One beneficiary took legal action challenging the will and seeking to be appointed administrator of the Estate.
After the legal challenges were finalised, the Court granted the Letters of Administration in relation to the Deceased's Estate.
The property was listed for sale.
The property sold at auction shortly afterwards.
The property was never rented.
Relevant legislative provisions
Income Tax Assessment Act 1997 Subsection 118-195(1)
Reasons for decision
Subsection 118-195(1) of the ITAA 1997 allows a trustee of a deceased estate to disregard a capital gain or loss from a dwelling if:
• the property was acquired by the deceased before 20 September 1985, or
• the property was acquired by the deceased on or after 20 September 1985 and the dwelling was the deceased's main residence just before the deceased's death and was not then being used for the purpose of producing assessable income, and
• your ownership interest ends within 2 years of the deceased's death (the Commissioner has discretion to extend this period in certain circumstances).

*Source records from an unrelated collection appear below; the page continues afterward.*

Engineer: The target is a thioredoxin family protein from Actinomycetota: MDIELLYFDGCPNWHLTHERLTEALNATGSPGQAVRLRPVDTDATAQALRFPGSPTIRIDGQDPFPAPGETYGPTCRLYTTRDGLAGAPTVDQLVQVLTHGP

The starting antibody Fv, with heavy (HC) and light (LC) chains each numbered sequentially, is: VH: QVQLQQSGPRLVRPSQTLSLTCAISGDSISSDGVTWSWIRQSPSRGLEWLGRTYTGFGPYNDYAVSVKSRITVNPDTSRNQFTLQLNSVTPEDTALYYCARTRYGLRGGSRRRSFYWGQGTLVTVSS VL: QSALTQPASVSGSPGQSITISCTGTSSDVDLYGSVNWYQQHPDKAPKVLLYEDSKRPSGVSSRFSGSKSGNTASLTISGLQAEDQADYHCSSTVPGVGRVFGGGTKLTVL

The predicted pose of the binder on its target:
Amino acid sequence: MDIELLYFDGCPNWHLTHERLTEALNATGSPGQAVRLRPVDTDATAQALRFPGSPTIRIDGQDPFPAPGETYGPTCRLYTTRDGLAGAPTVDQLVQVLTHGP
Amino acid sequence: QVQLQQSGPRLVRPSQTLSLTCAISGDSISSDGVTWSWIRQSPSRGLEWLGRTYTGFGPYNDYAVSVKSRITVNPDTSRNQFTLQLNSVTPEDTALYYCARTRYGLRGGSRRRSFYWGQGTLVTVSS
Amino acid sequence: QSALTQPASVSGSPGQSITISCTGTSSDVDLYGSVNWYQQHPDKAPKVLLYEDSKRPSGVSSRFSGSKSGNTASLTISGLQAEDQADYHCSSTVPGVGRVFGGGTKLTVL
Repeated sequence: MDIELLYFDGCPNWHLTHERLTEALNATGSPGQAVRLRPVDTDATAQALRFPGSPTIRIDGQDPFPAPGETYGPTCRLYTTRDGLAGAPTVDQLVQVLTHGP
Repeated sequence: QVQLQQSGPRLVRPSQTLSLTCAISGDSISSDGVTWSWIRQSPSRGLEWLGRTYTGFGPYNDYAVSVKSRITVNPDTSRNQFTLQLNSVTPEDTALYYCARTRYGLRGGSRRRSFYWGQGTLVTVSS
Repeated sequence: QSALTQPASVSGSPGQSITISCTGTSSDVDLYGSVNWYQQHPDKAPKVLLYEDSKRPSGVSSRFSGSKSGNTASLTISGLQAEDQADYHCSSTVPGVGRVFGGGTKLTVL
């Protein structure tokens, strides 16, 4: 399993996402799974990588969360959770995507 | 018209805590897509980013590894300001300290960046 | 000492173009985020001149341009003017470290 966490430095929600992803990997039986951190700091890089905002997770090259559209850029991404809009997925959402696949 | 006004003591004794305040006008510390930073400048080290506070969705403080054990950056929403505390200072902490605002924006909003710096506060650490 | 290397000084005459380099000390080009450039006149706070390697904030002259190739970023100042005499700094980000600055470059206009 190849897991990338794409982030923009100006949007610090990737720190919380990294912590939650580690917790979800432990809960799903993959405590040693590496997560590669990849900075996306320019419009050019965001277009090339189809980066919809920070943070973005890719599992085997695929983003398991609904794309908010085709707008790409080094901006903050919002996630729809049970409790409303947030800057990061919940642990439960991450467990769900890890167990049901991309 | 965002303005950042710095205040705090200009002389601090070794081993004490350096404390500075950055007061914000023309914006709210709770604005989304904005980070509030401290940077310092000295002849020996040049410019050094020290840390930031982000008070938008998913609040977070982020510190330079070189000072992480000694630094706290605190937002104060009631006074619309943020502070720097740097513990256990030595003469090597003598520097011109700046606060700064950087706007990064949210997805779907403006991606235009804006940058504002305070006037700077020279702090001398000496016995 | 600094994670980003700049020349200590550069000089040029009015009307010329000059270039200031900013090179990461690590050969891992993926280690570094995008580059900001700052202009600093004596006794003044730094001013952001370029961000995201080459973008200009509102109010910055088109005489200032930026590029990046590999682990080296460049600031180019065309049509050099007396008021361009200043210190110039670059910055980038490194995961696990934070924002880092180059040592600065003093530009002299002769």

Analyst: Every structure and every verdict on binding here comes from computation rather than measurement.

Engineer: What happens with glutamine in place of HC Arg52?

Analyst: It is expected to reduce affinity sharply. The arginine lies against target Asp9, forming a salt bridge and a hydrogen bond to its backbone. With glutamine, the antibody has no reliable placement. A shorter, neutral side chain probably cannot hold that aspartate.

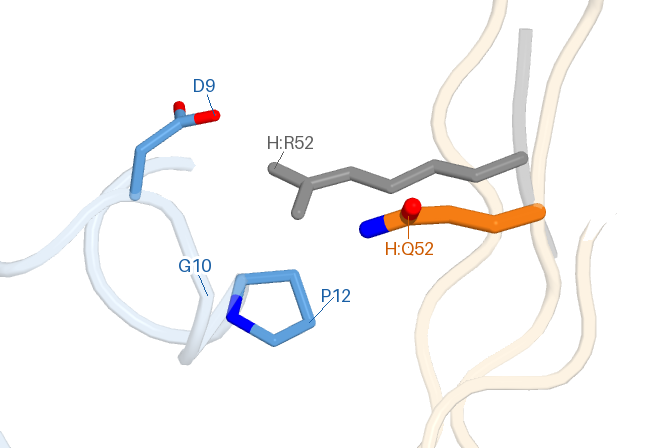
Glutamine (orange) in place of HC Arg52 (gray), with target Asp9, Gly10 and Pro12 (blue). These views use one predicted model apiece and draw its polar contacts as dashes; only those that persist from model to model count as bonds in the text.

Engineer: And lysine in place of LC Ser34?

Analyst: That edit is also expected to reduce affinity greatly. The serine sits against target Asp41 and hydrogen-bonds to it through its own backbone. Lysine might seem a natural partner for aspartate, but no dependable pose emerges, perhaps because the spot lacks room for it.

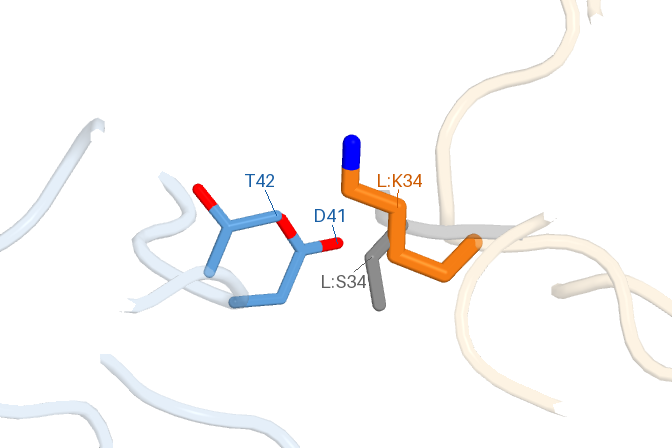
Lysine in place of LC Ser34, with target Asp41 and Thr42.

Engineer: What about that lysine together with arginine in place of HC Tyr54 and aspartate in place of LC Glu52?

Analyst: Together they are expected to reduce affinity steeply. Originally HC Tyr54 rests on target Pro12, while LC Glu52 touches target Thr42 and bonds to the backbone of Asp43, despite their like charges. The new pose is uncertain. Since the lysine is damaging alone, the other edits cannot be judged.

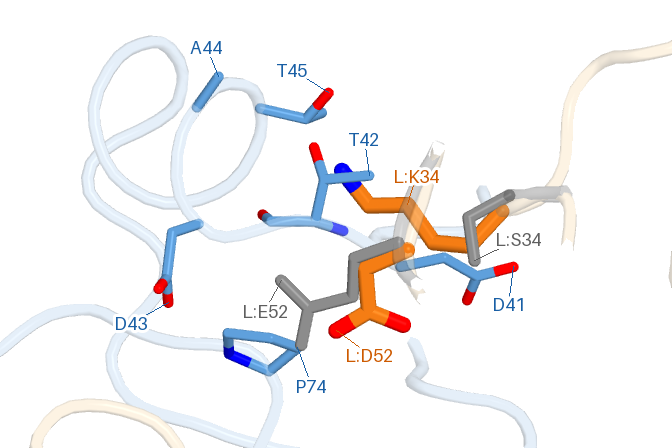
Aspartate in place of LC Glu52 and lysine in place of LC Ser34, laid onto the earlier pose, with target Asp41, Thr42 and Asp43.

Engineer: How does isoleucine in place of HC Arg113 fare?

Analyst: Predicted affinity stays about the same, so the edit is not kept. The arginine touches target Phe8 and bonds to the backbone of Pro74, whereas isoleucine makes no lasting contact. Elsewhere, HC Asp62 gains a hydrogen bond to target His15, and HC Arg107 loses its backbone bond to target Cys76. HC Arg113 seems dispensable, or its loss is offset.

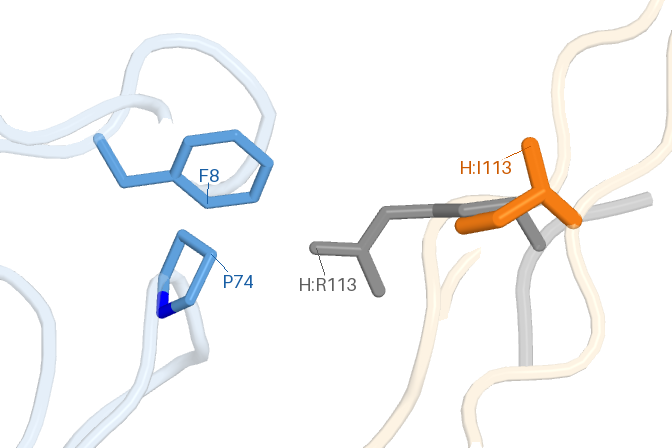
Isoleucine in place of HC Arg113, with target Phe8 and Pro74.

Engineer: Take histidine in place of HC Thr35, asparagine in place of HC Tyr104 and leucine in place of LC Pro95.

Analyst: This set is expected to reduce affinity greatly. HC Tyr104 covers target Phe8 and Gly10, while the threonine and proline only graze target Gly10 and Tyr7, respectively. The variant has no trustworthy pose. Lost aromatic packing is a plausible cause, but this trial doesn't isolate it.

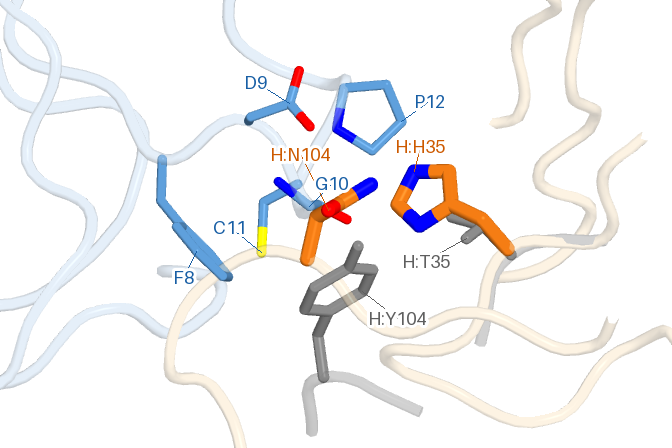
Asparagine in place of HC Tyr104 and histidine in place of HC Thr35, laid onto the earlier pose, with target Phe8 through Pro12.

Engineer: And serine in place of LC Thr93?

The following is a non-exhaustive list of situations in which the Commissioner would be expected to exercise the discretion:
• the ownership of a dwelling or a will is challenged,
• the complexity of a deceased estate delays the completion of administration of the estate,
• a trustee or beneficiary is unable to attend to the deceased estate due to unforeseen or serious personal circumstances arising during the two year period (eg the taxpayer or a family member has a severe illness or injury), or
• settlement of a contract of sale over the dwelling is unexpectedly delayed or falls through for reasons outside the beneficiary or trustee's control.
In this case, you were unable to sell the property until the legal challenges to the will and the administration of the Estate were settled. Once settled, you listed the property for sale and then sold it at auction shortly afterwards.
Having considered the particular circumstances of this case, the Commissioner will apply his discretion under subsection 118-195(1) of the ITAA 1997 and allow an extension to the two year time limit.